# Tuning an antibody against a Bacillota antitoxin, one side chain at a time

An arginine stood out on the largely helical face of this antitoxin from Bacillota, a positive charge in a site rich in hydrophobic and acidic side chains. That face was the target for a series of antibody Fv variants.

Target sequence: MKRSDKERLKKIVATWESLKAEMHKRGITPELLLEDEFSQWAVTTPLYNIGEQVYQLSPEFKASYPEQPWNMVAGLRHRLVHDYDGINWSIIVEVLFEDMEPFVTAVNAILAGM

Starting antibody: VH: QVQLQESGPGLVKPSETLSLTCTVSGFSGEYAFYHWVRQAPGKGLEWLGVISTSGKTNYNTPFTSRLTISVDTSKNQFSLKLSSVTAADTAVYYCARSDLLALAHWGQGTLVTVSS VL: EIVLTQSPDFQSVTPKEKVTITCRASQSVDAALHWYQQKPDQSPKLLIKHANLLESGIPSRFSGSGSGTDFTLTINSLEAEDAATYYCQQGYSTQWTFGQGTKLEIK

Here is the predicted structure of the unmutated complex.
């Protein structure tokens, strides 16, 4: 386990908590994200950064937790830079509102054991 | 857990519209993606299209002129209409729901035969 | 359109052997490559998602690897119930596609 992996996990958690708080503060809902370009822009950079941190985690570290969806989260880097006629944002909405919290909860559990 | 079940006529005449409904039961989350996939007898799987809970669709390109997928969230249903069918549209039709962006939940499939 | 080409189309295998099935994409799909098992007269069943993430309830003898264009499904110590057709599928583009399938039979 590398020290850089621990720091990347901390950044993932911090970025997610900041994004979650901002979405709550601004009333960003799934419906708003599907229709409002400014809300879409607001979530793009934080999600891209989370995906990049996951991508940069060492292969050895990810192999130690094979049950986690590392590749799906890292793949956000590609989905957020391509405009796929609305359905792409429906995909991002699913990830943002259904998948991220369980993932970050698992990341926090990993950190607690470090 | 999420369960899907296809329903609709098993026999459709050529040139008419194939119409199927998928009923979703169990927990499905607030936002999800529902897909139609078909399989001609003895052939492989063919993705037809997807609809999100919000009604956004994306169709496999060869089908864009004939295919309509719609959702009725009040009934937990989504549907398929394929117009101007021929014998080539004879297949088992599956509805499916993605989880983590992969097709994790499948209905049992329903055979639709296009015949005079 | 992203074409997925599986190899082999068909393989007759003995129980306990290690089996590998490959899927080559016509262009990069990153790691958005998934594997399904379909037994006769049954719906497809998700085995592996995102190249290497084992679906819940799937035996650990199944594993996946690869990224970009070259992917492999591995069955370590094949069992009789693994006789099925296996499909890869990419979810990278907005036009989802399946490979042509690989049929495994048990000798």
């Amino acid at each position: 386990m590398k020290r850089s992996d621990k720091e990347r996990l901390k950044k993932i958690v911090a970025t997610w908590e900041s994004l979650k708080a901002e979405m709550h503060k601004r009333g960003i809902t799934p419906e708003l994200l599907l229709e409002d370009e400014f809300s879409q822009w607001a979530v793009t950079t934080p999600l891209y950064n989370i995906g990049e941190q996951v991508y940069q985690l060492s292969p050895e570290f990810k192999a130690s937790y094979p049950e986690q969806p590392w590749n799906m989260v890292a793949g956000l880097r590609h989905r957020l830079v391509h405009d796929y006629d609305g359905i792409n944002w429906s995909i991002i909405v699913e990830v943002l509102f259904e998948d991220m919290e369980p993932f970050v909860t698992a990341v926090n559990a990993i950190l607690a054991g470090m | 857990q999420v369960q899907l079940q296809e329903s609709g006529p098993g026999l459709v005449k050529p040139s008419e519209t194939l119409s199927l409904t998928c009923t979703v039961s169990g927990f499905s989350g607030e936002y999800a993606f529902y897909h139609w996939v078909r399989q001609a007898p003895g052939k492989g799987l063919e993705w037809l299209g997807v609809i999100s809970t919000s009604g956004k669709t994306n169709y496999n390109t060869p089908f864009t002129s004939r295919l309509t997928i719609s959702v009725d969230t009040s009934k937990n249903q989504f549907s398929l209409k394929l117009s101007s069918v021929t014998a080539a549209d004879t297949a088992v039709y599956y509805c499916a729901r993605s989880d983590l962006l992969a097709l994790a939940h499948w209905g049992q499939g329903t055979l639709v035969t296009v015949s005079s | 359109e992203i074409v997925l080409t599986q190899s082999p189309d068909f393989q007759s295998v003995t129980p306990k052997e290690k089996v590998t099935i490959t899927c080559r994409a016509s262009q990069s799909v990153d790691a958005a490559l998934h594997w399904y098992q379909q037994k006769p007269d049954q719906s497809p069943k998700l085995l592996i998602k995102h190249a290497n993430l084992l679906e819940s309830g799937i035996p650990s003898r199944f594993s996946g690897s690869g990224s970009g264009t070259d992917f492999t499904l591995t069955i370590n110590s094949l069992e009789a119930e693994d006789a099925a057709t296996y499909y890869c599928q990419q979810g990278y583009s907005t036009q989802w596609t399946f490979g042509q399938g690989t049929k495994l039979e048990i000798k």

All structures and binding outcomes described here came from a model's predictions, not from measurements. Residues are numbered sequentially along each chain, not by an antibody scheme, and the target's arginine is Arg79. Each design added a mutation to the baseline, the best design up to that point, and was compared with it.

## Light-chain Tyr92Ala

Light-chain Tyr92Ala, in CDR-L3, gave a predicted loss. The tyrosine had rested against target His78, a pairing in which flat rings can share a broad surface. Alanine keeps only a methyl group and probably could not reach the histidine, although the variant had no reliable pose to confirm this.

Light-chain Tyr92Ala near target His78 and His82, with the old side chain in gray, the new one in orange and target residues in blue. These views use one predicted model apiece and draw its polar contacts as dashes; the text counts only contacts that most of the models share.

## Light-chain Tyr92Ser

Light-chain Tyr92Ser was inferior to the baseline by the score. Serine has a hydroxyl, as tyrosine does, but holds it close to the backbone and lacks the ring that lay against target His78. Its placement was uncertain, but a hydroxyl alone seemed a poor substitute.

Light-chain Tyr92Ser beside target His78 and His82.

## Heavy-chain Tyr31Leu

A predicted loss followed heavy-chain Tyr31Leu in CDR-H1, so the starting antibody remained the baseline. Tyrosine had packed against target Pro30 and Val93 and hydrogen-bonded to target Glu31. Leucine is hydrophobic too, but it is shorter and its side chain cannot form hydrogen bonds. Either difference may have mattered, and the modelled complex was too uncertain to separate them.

◆ ◆ ◆ ◆ ◆ ◆ ◆

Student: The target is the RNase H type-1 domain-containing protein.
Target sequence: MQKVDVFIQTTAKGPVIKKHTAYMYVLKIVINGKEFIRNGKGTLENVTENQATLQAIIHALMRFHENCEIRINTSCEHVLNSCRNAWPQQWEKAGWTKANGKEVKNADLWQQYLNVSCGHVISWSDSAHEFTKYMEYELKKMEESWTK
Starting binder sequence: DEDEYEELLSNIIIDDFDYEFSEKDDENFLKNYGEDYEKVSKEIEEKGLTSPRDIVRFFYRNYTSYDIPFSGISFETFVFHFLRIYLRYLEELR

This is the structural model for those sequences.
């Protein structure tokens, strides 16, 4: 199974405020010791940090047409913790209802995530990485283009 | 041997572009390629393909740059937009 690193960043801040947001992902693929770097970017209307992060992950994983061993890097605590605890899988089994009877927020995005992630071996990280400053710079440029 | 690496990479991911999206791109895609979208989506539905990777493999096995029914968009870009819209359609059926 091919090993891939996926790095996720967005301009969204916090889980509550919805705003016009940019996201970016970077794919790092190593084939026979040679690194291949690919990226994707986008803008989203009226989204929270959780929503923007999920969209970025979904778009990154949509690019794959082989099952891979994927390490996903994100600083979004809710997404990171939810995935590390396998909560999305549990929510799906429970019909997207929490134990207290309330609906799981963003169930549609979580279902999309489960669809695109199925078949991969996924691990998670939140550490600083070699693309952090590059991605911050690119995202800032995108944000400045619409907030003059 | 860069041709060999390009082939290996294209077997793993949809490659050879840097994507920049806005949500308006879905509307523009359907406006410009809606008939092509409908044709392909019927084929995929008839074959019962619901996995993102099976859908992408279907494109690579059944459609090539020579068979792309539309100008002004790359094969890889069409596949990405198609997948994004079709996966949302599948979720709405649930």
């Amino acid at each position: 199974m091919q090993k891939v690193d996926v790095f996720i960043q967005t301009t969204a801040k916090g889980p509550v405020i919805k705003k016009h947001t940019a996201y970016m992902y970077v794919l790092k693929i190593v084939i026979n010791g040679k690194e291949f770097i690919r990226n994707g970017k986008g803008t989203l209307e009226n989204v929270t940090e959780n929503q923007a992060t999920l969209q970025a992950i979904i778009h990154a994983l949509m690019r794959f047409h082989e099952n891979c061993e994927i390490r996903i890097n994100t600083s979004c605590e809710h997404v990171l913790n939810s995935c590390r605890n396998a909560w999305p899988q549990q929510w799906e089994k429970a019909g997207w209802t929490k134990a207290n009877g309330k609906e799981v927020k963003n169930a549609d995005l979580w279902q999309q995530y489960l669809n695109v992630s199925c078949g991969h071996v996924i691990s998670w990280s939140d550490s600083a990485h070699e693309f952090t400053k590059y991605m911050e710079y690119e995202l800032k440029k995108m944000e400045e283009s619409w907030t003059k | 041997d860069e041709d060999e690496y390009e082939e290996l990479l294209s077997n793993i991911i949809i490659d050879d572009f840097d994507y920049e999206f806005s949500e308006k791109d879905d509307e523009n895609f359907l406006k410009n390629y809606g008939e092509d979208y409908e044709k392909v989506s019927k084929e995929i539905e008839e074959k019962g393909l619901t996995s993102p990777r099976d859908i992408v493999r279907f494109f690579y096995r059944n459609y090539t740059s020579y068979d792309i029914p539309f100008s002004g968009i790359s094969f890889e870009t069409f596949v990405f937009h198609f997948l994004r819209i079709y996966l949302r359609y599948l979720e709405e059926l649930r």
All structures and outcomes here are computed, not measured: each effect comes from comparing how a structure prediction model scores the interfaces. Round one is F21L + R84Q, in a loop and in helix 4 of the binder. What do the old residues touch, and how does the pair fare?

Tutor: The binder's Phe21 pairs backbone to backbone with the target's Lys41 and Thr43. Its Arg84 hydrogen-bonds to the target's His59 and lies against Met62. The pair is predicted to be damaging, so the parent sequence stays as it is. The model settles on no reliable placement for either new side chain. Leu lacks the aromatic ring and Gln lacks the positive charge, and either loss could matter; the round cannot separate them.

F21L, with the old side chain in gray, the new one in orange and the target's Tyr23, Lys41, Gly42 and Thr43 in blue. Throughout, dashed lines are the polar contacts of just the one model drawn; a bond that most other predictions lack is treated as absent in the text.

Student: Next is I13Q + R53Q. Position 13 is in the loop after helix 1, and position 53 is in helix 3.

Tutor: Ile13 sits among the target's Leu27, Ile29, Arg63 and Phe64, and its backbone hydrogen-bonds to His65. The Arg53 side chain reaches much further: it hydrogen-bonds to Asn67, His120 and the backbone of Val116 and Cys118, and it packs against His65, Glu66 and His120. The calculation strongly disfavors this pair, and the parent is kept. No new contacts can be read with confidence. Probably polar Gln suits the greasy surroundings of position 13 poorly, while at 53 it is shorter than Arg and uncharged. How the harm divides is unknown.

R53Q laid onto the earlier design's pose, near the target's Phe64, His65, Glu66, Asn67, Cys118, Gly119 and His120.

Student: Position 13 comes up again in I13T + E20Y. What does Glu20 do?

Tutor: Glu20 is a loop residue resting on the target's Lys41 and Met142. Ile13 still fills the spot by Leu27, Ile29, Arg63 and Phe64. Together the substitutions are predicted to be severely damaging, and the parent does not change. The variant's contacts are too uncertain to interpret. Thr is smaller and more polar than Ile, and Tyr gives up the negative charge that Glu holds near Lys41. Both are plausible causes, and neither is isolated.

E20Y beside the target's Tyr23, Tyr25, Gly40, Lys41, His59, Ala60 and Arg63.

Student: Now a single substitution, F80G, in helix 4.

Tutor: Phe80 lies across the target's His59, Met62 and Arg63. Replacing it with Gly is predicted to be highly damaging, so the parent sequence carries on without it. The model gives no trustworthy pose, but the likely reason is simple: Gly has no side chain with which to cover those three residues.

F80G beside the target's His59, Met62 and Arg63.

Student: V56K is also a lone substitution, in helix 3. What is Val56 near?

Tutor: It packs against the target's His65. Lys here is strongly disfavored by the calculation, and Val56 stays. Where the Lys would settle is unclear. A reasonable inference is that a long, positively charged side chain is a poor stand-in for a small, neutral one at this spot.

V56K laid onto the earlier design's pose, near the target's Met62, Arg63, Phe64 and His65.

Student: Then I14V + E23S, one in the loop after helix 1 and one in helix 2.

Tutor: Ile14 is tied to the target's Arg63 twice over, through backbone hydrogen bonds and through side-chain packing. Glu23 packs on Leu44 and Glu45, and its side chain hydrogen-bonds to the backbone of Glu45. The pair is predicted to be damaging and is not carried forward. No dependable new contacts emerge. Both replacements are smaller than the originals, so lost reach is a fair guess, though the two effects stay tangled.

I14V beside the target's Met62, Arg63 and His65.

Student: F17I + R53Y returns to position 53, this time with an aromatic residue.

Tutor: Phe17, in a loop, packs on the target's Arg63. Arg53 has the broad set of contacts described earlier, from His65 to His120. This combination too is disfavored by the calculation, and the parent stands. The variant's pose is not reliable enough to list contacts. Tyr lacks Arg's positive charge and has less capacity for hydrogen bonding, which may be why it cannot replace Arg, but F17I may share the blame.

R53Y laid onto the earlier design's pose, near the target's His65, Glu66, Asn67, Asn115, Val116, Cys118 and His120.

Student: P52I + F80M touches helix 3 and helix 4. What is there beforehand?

◆ ◆ ◆ ◆ ◆ ◆ ◆

Using only the entries above, output the line with "I14V beside the", the line with "Student: P52I +", and all lines between them, exactly as they stand.

I14V beside the target's Met62, Arg63 and His65.

Student: F17I + R53Y returns to position 53, this time with an aromatic residue.

Tutor: Phe17, in a loop, packs on the target's Arg63. Arg53 has the broad set of contacts described earlier, from His65 to His120. This combination too is disfavored by the calculation, and the parent stands. The variant's pose is not reliable enough to list contacts. Tyr lacks Arg's positive charge and has less capacity for hydrogen bonding, which may be why it cannot replace Arg, but F17I may share the blame.

R53Y laid onto the earlier design's pose, near the target's His65, Glu66, Asn67, Asn115, Val116, Cys118 and His120.

Student: P52I + F80M touches helix 3 and helix 4. What is there beforehand?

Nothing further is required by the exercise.